# Required work
From the first line of the material below to the line containing "A binding site", repeat every line exactly and add nothing.

# Source material
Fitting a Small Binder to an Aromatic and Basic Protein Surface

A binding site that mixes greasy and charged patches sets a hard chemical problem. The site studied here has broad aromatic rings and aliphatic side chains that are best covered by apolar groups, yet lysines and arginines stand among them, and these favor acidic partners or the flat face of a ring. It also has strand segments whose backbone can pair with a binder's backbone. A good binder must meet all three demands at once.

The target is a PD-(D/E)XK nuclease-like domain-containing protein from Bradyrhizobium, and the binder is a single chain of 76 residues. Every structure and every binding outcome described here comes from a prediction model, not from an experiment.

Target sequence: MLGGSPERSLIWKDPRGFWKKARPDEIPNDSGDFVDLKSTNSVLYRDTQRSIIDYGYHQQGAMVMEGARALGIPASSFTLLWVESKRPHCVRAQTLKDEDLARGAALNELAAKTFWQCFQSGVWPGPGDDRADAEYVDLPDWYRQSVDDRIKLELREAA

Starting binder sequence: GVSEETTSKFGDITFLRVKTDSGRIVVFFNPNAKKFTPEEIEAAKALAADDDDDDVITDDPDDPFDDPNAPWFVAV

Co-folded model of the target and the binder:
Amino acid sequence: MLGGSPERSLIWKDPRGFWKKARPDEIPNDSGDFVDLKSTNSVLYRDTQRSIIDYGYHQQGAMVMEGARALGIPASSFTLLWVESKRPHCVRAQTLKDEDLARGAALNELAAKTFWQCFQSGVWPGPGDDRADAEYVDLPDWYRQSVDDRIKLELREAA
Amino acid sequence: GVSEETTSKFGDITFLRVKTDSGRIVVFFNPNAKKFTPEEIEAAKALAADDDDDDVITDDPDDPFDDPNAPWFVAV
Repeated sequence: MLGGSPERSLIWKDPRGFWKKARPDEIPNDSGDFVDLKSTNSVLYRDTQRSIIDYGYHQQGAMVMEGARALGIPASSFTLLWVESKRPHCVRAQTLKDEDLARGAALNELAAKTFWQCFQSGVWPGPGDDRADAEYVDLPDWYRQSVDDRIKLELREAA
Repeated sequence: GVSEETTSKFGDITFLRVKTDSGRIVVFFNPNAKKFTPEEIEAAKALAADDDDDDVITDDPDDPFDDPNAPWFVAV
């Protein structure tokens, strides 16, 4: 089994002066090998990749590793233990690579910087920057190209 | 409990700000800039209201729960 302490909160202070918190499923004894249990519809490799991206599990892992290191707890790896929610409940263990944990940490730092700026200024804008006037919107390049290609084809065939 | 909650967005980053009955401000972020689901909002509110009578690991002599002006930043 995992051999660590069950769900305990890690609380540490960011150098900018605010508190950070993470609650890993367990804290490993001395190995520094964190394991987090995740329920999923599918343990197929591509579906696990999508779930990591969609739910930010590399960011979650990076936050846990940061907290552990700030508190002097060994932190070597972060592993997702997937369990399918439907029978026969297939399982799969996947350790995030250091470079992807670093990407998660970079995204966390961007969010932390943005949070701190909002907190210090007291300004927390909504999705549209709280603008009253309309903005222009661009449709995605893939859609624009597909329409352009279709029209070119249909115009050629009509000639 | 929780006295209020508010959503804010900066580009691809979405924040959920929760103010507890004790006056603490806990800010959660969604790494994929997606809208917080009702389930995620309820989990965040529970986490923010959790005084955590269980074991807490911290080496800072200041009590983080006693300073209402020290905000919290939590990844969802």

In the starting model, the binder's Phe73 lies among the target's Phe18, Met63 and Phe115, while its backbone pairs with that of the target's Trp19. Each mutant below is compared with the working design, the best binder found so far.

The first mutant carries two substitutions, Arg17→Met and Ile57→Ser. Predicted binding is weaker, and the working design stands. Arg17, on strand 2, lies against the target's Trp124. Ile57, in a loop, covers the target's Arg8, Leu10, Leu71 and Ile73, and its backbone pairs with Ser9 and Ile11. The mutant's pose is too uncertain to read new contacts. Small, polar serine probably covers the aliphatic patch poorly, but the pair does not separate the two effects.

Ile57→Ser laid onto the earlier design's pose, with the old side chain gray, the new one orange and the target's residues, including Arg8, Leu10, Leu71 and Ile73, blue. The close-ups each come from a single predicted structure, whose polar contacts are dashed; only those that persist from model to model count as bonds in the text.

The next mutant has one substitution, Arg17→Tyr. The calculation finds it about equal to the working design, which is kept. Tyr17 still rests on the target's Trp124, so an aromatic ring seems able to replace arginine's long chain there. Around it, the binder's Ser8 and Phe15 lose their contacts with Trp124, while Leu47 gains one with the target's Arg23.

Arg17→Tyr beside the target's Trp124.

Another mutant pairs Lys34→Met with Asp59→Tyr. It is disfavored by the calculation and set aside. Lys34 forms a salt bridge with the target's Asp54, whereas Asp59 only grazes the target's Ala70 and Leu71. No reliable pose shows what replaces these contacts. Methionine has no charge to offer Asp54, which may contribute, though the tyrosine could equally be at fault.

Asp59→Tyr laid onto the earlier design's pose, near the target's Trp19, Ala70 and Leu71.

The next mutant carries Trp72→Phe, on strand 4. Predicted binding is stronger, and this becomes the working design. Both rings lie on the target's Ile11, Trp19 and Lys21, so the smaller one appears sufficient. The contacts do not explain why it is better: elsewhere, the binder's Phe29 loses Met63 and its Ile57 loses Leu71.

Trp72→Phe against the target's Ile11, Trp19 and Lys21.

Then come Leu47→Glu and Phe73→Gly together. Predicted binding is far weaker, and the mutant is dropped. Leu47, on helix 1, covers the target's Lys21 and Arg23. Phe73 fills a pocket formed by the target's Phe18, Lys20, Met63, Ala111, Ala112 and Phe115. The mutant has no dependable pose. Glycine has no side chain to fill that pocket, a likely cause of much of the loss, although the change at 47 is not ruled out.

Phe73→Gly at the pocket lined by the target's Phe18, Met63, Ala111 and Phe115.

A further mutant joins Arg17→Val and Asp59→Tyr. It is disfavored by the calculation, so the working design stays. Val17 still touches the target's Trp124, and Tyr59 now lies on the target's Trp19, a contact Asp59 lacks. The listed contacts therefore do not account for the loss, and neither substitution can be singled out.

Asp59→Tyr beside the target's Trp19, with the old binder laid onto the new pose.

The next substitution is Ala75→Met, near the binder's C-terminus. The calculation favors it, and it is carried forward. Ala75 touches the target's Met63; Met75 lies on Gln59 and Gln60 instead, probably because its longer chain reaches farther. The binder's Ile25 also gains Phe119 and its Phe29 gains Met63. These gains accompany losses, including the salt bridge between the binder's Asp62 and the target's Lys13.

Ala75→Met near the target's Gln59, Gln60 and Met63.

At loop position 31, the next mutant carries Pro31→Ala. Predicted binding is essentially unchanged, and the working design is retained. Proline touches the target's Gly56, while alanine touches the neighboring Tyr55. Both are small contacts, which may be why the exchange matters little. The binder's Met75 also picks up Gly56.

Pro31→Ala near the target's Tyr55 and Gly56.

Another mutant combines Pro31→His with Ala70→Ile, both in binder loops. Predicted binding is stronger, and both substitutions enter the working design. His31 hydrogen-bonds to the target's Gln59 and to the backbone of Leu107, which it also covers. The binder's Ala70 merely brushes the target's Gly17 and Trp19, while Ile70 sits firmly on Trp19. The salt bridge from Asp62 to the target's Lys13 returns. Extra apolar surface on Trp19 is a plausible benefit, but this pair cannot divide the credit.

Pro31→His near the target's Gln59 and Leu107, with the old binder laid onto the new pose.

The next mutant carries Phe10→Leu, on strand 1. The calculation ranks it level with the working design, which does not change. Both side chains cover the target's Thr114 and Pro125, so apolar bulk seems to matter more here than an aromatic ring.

# Response
Fitting a Small Binder to an Aromatic and Basic Protein Surface

A binding site that mixes greasy and charged patches sets a hard chemical problem. The site studied here has broad aromatic rings and aliphatic side chains that are best covered by apolar groups, yet lysines and arginines stand among them, and these favor acidic partners or the flat face of a ring. It also has strand segments whose backbone can pair with a binder's backbone. A good binder must meet all three demands at once.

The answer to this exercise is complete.